The Tuscaloosa Civil Rights History Trail is a self walking trail that takes you to 18 spots that marks history in the civil rights era. 

The trail was organized and research by the Tuscaloosa Civil Rights History Task Force, foot soldiers, scholars, and citizens. 

The first stop is Capitol Park on 6th Street in Tuscaloosa.

Capitol Park is where the state government building was from 1826 to 1846 and enacted slave codes. 

The trail takes you to where lynching occurred outside the old jail, the church where marches were organized, local barber shop, and many more. 

Dr. Scott Bridges is the president of the Tuscaloosa Civil Rights History Task Force and said this is a great history lesson for those who aren’t aware of the city’s civil rights history. 
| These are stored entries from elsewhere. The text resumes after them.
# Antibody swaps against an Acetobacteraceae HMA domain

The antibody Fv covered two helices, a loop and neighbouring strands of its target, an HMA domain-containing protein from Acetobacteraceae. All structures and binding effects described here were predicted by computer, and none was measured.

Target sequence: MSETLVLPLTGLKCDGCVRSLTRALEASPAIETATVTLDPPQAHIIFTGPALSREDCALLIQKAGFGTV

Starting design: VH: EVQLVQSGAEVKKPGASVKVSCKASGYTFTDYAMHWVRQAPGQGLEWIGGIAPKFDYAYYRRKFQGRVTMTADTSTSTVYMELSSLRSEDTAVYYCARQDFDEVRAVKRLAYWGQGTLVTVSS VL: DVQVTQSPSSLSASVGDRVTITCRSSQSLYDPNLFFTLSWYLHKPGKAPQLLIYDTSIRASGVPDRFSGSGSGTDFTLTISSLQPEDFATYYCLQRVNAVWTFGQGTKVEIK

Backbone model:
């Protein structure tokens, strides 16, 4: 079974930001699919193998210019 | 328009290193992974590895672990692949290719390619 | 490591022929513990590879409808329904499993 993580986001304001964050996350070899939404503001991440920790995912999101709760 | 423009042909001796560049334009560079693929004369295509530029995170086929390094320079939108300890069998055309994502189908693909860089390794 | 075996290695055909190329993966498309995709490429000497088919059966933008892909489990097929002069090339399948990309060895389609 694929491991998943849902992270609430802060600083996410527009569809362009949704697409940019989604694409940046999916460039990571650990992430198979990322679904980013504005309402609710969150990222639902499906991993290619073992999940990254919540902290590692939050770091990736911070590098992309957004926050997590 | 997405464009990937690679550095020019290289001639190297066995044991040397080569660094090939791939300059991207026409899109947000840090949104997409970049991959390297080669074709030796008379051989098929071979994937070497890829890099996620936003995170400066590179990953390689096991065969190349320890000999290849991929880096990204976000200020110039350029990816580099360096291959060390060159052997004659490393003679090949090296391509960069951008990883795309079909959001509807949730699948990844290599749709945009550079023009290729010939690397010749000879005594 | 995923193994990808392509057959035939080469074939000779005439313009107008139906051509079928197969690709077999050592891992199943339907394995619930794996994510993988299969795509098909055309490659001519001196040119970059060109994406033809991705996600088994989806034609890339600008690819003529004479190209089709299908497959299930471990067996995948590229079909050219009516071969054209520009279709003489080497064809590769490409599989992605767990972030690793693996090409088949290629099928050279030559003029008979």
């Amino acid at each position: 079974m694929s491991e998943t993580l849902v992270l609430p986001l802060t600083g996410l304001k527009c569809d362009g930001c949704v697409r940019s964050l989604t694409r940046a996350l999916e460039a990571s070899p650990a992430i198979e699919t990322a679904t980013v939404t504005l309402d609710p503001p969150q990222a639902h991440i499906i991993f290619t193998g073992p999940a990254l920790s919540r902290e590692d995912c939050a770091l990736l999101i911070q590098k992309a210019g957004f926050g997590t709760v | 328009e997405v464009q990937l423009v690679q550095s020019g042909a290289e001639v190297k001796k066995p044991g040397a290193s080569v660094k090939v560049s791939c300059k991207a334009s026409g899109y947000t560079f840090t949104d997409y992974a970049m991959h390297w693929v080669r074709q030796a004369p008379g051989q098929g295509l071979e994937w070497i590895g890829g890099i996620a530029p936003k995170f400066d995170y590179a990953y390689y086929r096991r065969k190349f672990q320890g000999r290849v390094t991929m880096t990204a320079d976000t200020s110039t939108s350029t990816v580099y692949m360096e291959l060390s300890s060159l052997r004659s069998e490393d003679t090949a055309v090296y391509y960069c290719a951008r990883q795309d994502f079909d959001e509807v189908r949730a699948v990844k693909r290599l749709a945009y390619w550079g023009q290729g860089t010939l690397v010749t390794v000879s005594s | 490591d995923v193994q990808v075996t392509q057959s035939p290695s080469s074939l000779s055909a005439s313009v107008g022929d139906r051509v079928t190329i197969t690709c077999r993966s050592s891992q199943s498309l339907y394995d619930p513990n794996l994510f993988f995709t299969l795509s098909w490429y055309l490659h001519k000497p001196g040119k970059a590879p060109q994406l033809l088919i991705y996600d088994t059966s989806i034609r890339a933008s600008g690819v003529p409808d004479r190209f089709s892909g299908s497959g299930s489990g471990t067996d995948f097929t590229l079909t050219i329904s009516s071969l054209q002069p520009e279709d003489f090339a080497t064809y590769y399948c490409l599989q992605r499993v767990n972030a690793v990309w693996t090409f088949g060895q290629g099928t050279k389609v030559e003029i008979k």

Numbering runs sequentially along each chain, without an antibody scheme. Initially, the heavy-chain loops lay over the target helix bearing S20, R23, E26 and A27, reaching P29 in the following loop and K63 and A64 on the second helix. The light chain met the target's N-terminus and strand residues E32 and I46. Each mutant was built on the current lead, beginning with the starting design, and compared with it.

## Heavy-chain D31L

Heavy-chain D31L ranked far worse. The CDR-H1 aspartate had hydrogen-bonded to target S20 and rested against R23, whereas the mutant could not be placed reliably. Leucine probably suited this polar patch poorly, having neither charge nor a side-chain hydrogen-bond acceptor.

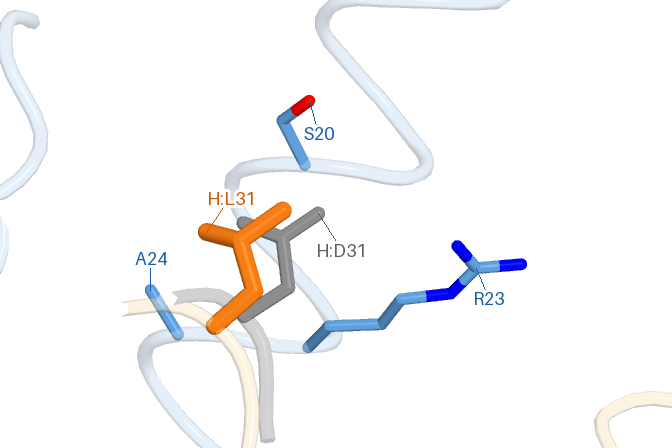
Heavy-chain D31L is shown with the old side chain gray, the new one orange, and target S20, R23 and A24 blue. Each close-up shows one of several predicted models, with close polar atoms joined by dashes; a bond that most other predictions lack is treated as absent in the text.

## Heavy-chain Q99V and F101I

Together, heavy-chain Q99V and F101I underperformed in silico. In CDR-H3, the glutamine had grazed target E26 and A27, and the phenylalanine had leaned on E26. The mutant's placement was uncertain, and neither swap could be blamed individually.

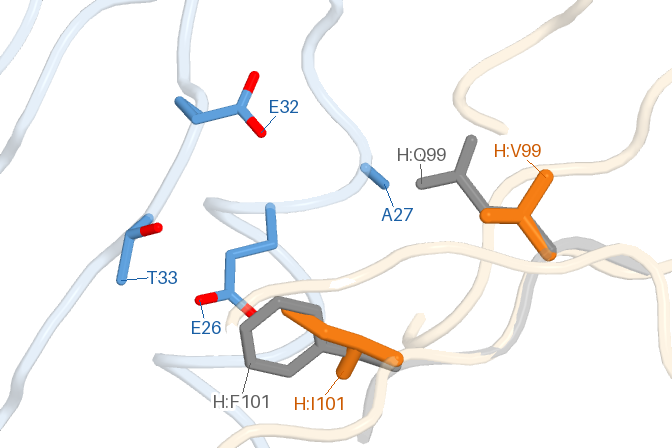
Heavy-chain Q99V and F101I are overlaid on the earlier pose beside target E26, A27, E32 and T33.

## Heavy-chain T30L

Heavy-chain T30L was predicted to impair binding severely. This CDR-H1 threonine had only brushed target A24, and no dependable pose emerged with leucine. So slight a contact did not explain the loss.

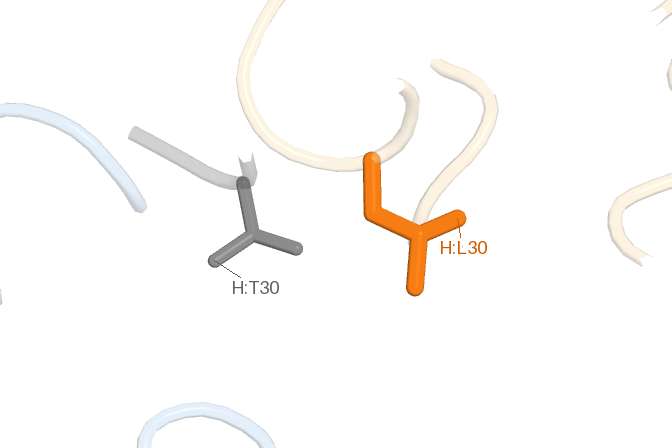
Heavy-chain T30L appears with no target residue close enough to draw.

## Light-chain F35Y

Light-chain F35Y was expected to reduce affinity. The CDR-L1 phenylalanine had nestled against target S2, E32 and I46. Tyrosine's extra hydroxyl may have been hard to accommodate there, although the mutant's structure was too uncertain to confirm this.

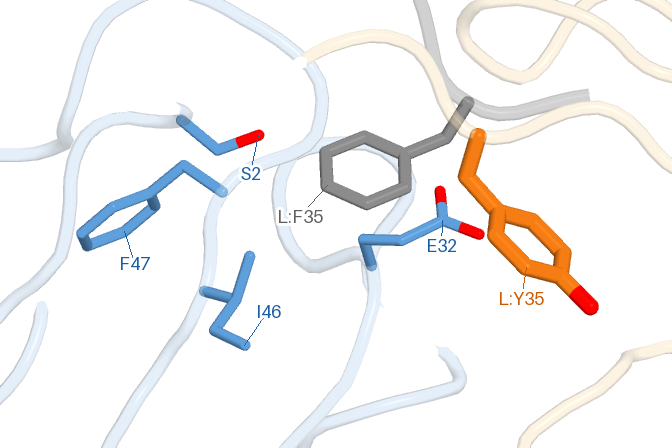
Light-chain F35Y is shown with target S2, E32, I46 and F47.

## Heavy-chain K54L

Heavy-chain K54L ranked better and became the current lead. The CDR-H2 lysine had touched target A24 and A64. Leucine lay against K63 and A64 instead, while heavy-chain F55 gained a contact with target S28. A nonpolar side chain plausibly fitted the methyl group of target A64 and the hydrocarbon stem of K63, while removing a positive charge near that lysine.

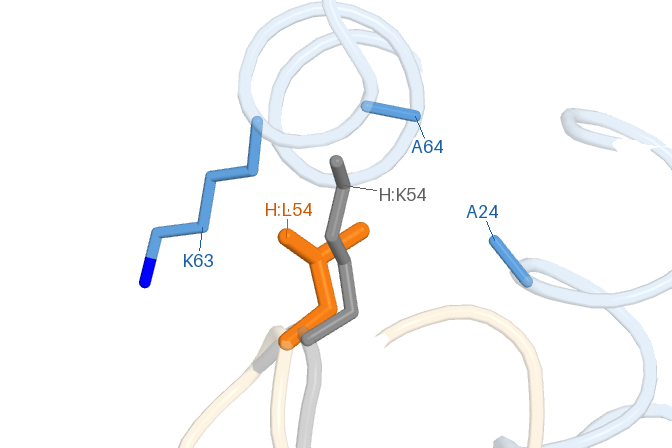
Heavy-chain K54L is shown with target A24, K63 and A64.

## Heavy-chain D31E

“We can learn from history, and we can learn from that history that the past, once confronted, and we admit to that past that we can accept a present that is inclusive. A present that brings all of us to the table to talk about our community, to understand that that past did happen but that together as we literally hold hands, we will find we have love for each other and through that love we can generate a better future,” said Dr. Bridges. 

Betty Wells, a foot solider who marched in Tuscaloosa during the civil rights era, said this trail is going to put a light on this kind of history that needs to be exposed

“We’re working on this component of racial reconciliation and this is something I never would have thought in my lifetime we would be sitting around the table working through a research based project like this that has shown to be powerful and positive and do it here in Tuscaloosa,” said Wells. 

The trail officially opens on Monday at 5:30pm during a ceremony at Dinah Washington Cultural Arts Center.